All of this humor and joy is going to put you into a good mood as you sit around and wait for the Great Tribulation, counting all the major and minor signs as listed in the April 18th, 2022 and April 20,2020 blogs. I am not, unfortunately, joking about that.
Alexis McBride (aka Fatimah) can be most serious and terribly, awfully intellectual. I do love that saying: “I am not just a pretty face.” What does that mean? It is being attractive but also having other good qualities, such as intelligence. Used in a sentence: If she wants people to vote for her, she has got to prove that she is not just a pretty face. Where did that saying come from?” It was used to describe a person with more substance than mere physical beauty. Dating from the second half of the 1900s, the phrase was used for the title of a biography of screen actress Hedy Lamarr by Courtney Baalman (May 1999), which described her as a woman accomplished in many fields.”
At the moment I am in an extremely good mood, making plans for my new beginning. Wandering the halls of the Abu Dhabi Premier Inn it feels like I am the proud possessor of a Get Out of Jail Free card. Veteran Monopoly players will know what I mean. I definitely will miss this hotel, that is for sure. I would love to pick it up, with its staff and plunk it down in the place where I am going. That might, however, be impossible. Most, if not all, of the staff would appreciate such a move. Canada offers citizenship to workers in five years if they are there legitimately. In the UAE citizenship is never possible. A worker is forced to leave when they reach 65 – even if they have worked here most of their lives. That is a retirement plan from hell, it seems to me.

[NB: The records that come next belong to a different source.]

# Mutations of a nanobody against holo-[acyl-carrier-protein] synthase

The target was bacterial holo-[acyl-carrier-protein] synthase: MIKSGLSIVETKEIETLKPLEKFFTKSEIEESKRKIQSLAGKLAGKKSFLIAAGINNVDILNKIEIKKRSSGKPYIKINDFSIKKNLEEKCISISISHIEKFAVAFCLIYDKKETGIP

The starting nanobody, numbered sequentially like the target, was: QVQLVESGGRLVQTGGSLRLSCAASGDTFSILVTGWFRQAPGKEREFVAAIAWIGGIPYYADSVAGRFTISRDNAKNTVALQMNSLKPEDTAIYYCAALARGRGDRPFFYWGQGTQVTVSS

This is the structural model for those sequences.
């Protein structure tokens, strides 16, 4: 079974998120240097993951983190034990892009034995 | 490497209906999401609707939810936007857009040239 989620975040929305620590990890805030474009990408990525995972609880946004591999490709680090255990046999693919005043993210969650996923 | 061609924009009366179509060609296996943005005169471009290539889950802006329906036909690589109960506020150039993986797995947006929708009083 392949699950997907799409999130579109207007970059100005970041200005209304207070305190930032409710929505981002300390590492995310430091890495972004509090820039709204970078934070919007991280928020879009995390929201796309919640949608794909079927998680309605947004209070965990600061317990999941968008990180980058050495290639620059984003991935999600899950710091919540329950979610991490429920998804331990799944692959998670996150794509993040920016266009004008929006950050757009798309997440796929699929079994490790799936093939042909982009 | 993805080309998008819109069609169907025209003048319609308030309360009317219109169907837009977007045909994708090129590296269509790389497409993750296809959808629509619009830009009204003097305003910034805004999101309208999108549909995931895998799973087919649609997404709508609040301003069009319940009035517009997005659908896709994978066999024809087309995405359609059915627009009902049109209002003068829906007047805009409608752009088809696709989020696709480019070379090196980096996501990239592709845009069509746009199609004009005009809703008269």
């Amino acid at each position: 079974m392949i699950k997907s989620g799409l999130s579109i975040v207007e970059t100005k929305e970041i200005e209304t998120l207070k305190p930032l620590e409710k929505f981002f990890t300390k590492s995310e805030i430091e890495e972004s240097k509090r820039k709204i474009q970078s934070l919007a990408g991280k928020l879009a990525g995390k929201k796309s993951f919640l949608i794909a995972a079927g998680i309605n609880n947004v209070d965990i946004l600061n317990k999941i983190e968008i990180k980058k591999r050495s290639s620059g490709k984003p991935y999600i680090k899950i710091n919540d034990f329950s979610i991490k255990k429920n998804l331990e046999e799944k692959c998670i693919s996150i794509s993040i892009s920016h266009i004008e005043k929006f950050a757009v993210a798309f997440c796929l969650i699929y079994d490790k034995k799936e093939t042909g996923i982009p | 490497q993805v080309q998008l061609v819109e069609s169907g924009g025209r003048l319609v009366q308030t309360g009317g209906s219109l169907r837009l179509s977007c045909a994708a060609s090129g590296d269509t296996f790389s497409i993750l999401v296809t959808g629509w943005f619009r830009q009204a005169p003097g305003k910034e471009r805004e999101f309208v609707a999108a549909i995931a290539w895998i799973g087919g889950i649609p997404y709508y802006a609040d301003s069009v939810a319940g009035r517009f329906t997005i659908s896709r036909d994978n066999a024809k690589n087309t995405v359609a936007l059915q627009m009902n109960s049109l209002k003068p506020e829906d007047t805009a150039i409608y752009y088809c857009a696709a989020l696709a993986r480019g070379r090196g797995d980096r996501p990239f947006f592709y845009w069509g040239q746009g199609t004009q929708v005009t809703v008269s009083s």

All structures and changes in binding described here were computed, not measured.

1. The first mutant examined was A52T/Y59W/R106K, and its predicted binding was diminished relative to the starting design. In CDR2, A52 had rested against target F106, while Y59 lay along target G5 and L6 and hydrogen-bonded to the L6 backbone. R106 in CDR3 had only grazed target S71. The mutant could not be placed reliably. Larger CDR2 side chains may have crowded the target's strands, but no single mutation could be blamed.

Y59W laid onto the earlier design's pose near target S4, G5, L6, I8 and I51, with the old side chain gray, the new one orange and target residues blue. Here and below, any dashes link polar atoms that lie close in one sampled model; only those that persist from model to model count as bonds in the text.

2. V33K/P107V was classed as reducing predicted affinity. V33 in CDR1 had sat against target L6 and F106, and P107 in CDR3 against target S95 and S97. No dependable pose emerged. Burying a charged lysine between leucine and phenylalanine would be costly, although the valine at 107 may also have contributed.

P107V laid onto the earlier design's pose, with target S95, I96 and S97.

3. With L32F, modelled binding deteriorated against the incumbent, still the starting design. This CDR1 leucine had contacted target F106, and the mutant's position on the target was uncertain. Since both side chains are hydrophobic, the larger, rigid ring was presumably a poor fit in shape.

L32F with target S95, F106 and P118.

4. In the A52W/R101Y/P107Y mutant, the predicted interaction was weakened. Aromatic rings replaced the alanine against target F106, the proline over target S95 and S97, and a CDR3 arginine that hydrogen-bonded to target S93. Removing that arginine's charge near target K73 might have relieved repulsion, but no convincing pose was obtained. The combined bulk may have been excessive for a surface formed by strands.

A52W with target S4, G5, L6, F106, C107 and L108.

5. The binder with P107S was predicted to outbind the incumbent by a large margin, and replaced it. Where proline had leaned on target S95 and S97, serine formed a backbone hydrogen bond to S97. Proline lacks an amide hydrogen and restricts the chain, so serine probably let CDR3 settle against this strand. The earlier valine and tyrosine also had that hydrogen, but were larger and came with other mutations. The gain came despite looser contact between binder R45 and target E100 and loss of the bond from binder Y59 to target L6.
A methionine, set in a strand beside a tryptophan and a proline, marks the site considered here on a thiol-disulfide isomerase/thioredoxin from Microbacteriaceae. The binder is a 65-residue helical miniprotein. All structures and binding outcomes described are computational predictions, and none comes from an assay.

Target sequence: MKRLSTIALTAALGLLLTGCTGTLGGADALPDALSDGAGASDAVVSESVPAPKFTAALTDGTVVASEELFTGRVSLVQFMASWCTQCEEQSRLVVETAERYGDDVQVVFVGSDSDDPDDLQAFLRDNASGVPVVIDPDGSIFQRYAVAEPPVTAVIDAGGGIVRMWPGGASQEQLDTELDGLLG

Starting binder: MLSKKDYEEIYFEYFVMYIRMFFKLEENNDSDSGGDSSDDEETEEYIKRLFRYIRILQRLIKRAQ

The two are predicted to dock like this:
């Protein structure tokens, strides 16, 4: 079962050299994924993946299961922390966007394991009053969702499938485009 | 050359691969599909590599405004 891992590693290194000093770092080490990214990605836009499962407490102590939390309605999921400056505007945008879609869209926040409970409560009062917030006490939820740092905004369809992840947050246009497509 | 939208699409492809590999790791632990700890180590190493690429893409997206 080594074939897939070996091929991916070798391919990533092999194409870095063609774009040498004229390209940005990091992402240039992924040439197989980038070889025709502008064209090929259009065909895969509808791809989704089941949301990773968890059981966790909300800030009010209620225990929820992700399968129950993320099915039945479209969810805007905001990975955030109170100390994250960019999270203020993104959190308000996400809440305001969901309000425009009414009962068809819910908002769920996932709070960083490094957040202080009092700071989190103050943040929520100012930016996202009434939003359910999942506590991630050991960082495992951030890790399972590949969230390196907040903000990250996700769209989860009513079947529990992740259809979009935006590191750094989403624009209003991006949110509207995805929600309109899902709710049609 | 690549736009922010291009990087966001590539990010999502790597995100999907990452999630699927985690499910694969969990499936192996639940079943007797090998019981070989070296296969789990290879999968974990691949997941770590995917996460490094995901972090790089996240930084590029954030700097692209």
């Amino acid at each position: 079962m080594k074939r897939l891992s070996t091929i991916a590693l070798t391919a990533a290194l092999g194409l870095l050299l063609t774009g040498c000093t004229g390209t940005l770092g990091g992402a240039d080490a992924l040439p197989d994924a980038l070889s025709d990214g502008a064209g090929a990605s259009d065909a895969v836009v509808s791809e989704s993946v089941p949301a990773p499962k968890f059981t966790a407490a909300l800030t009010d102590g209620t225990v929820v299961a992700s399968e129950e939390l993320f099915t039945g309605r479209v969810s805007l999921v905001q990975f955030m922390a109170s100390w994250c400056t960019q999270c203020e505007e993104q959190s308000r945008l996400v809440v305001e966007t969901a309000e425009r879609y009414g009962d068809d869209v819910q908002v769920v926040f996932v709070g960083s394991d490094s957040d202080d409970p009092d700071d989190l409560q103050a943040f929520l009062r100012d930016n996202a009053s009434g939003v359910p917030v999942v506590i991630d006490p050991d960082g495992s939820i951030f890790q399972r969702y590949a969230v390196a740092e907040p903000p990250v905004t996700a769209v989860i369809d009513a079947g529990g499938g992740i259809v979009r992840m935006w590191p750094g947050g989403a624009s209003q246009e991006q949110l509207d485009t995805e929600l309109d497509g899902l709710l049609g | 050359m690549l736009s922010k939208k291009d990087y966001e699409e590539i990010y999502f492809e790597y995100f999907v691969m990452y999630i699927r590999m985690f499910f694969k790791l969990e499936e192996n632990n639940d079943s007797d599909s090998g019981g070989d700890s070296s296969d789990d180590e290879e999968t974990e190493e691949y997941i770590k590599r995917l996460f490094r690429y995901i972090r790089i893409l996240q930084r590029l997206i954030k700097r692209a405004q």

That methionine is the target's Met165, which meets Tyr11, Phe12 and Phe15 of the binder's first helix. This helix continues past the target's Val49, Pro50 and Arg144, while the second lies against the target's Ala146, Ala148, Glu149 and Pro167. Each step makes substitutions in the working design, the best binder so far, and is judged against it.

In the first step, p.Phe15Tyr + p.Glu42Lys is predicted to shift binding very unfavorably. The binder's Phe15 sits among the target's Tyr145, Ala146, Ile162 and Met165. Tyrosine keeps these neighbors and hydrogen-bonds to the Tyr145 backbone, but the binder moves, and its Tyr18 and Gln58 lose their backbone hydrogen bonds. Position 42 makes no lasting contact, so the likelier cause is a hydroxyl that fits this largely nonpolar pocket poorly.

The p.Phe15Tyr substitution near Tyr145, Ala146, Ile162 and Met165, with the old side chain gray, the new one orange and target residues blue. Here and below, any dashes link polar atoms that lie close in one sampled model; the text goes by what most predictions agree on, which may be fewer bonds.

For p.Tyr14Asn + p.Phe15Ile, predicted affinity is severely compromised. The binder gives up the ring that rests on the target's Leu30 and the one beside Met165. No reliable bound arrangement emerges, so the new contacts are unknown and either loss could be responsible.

Strange photographs will be attached to this rather extraordinary blog. One is an unusual stuffed animal purchased at the Abu Dhabi Airport. It was pictured on Instagram with the following caption. I have a vast collection of unicorns – somehow and for a stupid reason. I found this today. It does not look like a horse but it is small and easy to pack. I am extraordinary which is another word for weird.
Then I did an Instagram reel featuring the book that is featured in the other picture. The caption on the reel read: Calm down Alexis. Filmed underneath a man whom you may know. Book is about a Brontosaurus called Billy. I am not quite that old. Hahaha ?hahaha
So far I have gotten seventeen likes on my reel.